R. v. Katigbak, 2011 SCC 48 was released a few minutes ago. It deals with specific defences in child pornography cases. It also deals with when a Court of Appeal may substitute a conviction for an acquittal at trial.
Appellate courts may only substitute an acquittal with a conviction if the trial judge's findings of fact, viewed in light of the applicable law, supported a conviction beyond a reasonable doubt. A Court of Appeal may not make findings of fact; if such findings as necessary were not made by the trial judge a new trial is required. The Court writes:
[50] The next question is whether the Court of Appeal erred in substituting a conviction for the trial judge's acquittal insofar as the pre-November 2005 activities are concerned. The Court of Appeal concluded, beyond a reasonable doubt, that Mr. Katigbak could not rely on either the artistic merit or the public good defence, and went on to substitute a verdict of conviction for the trial judge's acquittal. Since this was an appeal from acquittal, the jurisdiction of the Court of Appeal was limited to "question[s] of law alone": s. 676(1)(a) of the Criminal Code. Consequently, the Court of Appeal could not make its own findings of fact.

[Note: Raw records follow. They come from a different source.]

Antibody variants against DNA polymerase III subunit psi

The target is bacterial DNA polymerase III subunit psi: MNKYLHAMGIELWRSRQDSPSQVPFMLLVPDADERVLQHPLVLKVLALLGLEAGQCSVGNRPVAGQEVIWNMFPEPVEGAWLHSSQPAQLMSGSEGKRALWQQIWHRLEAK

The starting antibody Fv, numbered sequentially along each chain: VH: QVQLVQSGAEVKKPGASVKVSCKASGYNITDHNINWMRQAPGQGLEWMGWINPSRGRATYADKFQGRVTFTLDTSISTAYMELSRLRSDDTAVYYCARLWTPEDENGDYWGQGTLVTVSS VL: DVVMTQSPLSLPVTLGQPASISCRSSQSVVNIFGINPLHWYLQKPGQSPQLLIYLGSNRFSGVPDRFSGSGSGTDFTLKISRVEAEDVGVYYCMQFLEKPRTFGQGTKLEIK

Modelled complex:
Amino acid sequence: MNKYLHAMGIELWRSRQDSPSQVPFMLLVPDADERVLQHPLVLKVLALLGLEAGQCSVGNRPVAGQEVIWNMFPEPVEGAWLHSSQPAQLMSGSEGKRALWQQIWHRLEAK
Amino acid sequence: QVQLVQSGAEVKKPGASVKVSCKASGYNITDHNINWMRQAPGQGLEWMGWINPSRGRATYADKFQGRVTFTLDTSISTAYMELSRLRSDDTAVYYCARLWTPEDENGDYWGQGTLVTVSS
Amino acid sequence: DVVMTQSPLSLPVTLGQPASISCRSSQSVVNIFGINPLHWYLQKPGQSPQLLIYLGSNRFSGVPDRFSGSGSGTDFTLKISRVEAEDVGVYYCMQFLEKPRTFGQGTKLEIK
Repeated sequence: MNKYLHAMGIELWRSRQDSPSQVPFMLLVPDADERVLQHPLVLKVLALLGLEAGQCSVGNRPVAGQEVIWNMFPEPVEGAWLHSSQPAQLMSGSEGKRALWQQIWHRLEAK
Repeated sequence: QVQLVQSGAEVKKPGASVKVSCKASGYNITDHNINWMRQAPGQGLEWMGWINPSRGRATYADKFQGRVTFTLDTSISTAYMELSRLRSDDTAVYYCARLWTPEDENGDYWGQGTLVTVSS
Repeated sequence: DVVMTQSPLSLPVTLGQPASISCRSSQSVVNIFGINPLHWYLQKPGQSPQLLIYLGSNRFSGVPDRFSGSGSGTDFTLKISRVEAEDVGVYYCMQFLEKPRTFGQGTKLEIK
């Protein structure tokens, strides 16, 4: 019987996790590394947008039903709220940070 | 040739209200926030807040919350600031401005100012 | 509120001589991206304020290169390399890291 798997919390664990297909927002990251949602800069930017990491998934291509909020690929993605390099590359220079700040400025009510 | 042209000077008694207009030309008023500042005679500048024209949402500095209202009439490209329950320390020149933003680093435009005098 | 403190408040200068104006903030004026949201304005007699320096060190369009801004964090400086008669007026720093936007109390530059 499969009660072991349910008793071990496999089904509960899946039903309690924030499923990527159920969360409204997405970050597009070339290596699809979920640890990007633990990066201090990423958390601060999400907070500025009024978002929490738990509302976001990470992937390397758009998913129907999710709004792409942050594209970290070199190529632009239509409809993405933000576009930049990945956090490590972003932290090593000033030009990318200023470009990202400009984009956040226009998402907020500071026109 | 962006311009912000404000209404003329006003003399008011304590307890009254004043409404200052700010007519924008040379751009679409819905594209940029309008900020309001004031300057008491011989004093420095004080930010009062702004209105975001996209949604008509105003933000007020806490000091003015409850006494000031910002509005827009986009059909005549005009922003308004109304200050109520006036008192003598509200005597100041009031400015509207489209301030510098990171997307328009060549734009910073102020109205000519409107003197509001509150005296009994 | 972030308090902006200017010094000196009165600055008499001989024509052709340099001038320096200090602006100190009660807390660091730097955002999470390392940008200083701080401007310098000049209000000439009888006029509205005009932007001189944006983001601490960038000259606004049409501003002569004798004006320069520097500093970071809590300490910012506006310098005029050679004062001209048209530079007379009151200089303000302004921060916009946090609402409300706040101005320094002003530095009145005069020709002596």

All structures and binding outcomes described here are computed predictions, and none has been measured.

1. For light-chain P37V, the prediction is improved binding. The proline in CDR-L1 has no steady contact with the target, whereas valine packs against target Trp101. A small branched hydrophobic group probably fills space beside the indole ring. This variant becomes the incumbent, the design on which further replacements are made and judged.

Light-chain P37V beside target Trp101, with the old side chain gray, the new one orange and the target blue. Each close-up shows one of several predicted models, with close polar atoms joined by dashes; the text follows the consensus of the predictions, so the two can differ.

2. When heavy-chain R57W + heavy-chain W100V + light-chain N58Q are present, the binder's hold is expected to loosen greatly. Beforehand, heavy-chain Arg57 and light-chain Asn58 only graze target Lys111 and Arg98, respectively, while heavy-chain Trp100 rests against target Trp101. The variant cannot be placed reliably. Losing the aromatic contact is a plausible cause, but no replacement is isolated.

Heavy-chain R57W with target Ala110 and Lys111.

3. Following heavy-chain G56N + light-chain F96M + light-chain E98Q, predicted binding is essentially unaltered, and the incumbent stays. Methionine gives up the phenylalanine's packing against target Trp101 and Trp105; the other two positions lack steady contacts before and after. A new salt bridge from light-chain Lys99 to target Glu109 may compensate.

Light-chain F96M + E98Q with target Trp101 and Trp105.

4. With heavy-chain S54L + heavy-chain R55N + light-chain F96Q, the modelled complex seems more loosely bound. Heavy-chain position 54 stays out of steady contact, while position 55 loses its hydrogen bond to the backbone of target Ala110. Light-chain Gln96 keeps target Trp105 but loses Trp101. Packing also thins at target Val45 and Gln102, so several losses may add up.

Additionally, s. 686(4)(b)(ii) of the Criminal Code establishes that appellate courts may only substitute an acquittal with a conviction if the trial judge's findings of fact, viewed in light of the applicable law, supported a conviction beyond a reasonable doubt. If the trial judge's findings of fact do not support a conviction beyond a reasonable doubt, the proper remedy is a new trial.